Simply put, black hair is often different. It’s often tightly curled and considerably more difficult to brush and style than white hair. There’s a culture around black hair and it’s strongly associated with black cultural identity. In 2014, when the US Army banned female soldiers from wearing cornrows, braids, twists and dreadlocks , they didn’t mention race, but it was clear it was about race. With the limited options that black people have to style their hair, the US Army decided to take those options away. Or there was the case of Vanessa VanDyke. Her school threatened to expel her because of her hair . It was natural. There were no cornrows, braids, twists, or dreadlocks. It was simply black hair.

Many black people can tell you stories about being told their hair is dirty, or unprofessional, or offensive. People use black hair as an excuse for discrimination. Black hair is “ugly.” And yet when white people wear traditionally back hairstyles, they’re “hip” or “cool.” Usually the grief they get seems to be from black people, not white. Why should white people get away with something black people aren’t allowed to get away with?

I still can’t say that I know what the right answer is here, but the wrong answer is to fail to understand why hair can be such a sensitive topic to black people. I had no idea.

But I think it’s even better summed up in this comment on Reddit .

There is a long history in the US of black folks being othered for their hairstyles. Braids, locs, natural afros, super tight curls, all these things have set black Americans apart from white Americans. Even though protective hairstyles like braids and locs are necessary to keep many black hair textures healthy, the look was different than white people and therefore “unprofessional” and unattractive. Only in the last few decades have we begun to undo this conditioning. If you want a way better and way more compelling explanation than mine, Chris Rock made a documentary called “Good Hair” to explain black American culture around hair and it’s fascinating.
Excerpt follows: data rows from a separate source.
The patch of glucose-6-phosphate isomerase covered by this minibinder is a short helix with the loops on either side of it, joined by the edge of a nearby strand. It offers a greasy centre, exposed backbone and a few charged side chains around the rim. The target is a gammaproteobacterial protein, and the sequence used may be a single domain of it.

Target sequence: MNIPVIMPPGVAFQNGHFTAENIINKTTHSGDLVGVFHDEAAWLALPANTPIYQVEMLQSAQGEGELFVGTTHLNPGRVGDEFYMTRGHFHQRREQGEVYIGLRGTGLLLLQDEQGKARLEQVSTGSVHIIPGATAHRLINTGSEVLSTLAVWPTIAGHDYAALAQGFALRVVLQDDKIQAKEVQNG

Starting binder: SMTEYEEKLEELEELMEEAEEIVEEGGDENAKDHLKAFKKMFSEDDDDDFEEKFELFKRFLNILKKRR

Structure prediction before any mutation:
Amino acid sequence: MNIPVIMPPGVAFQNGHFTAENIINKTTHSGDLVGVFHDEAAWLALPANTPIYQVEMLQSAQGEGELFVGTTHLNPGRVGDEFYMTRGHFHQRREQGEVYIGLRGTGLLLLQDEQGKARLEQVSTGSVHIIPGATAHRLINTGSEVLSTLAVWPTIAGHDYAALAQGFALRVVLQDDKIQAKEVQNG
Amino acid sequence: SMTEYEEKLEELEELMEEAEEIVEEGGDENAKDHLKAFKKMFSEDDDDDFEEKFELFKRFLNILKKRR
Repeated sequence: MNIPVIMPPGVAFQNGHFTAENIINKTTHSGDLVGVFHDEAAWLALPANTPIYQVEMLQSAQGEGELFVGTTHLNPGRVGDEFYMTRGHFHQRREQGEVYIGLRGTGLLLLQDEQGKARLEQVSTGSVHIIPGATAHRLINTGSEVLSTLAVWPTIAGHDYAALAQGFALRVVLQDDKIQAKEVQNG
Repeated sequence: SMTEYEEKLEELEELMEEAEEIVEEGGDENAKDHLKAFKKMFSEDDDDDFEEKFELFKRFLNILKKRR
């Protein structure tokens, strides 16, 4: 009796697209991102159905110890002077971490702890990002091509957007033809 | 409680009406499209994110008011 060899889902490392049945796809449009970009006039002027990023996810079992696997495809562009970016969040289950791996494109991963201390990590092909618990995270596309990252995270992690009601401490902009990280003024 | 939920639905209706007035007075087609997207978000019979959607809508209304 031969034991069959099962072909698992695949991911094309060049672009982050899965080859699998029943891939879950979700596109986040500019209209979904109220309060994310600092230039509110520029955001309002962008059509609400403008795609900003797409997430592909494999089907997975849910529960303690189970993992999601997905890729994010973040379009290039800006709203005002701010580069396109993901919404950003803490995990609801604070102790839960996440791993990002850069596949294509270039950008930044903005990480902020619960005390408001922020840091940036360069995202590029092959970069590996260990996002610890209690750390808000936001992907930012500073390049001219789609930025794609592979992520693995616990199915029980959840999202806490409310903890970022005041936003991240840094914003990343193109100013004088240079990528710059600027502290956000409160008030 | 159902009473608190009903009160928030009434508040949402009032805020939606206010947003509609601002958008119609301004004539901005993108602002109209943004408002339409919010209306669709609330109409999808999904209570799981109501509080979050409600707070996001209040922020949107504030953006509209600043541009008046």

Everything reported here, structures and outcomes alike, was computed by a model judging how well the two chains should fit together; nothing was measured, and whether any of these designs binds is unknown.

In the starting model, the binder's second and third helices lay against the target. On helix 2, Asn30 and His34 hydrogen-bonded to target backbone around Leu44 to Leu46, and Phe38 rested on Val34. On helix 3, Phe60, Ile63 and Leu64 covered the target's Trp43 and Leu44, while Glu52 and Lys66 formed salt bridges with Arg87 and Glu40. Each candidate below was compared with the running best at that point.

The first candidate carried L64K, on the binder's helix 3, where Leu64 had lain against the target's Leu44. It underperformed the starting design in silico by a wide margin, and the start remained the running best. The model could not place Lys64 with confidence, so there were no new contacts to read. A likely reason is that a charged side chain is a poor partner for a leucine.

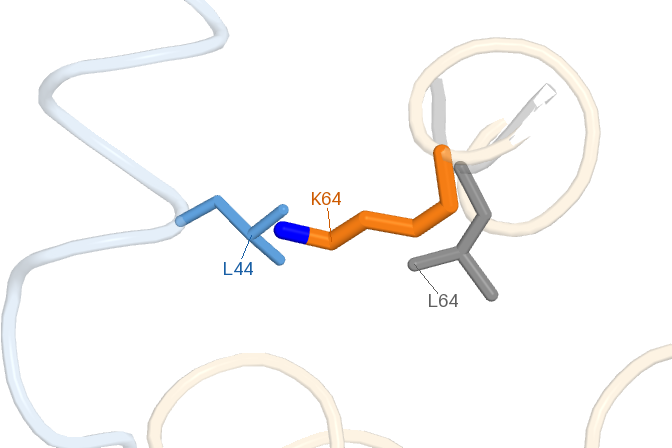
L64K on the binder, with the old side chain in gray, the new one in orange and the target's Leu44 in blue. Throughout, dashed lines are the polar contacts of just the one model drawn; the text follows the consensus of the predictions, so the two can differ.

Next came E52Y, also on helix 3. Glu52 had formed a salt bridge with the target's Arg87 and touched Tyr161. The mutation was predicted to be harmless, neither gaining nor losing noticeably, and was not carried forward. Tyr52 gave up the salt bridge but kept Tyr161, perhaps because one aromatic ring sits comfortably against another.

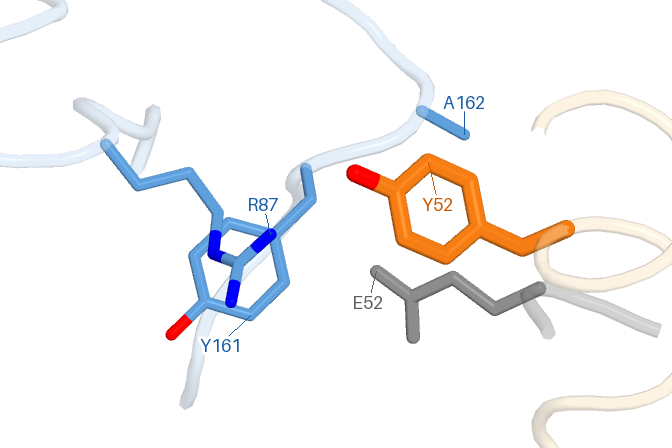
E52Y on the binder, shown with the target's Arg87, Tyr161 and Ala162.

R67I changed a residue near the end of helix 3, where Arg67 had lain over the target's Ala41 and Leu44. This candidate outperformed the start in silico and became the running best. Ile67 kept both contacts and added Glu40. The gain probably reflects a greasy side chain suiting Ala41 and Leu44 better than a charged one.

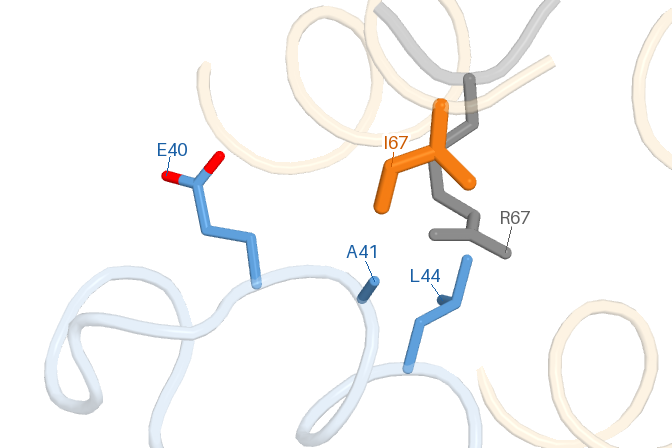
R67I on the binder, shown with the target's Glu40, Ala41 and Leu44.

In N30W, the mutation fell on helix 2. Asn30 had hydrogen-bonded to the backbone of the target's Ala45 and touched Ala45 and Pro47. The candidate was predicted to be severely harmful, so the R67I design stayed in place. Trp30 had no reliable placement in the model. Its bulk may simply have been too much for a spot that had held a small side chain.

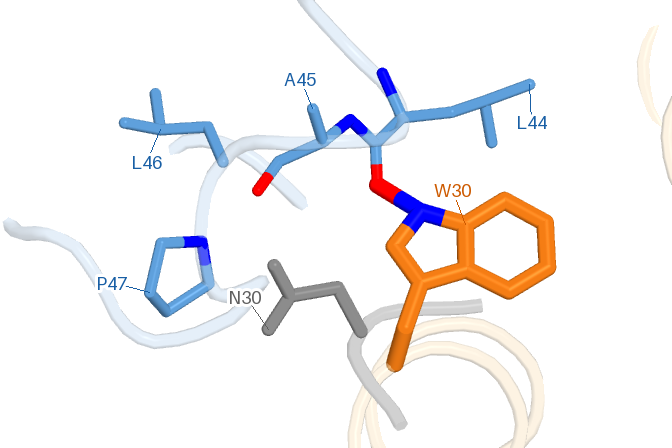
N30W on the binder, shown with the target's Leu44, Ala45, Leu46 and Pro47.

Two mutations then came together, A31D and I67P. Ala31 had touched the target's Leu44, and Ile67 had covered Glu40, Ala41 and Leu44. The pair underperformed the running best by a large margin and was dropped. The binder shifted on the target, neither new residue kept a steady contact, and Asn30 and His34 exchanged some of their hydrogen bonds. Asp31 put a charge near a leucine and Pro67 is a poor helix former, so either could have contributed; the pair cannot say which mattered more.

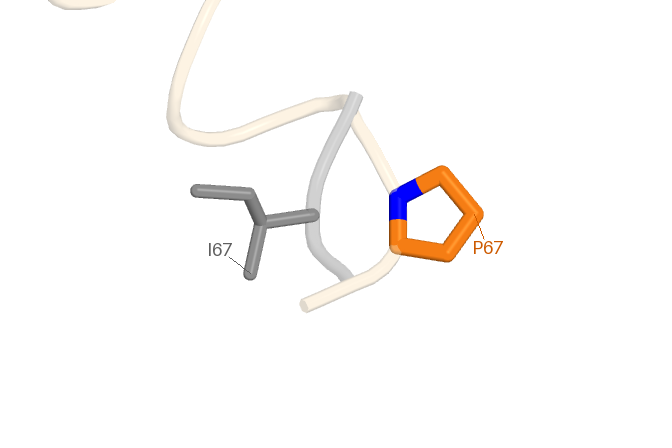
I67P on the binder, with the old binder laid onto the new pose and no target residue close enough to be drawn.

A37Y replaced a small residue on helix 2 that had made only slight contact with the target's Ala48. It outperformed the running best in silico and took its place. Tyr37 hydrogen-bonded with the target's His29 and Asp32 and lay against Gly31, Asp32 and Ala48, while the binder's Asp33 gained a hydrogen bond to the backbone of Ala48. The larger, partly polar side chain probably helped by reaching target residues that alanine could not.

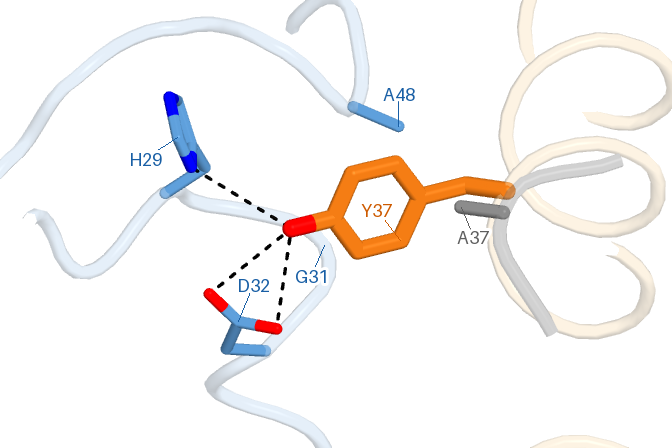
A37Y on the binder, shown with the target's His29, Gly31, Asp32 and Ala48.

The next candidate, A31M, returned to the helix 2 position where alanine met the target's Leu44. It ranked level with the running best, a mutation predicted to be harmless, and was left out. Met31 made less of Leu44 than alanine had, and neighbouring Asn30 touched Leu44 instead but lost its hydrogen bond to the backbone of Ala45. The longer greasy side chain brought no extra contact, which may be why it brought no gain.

Anyway, if you’re from a group who has been historically criticized for the way your hair grows out of your head and then see some white people being able to do the same thing with relatively no scrutiny, you’d be pissed too. Cultural appropriation is not simply borrowing things from other cultures, it’s borrowing them without acknowledging what it means to that culture. In the US, black othering and the existence of “good hair (white hair)” is much more relevant to our culture than Viking matting.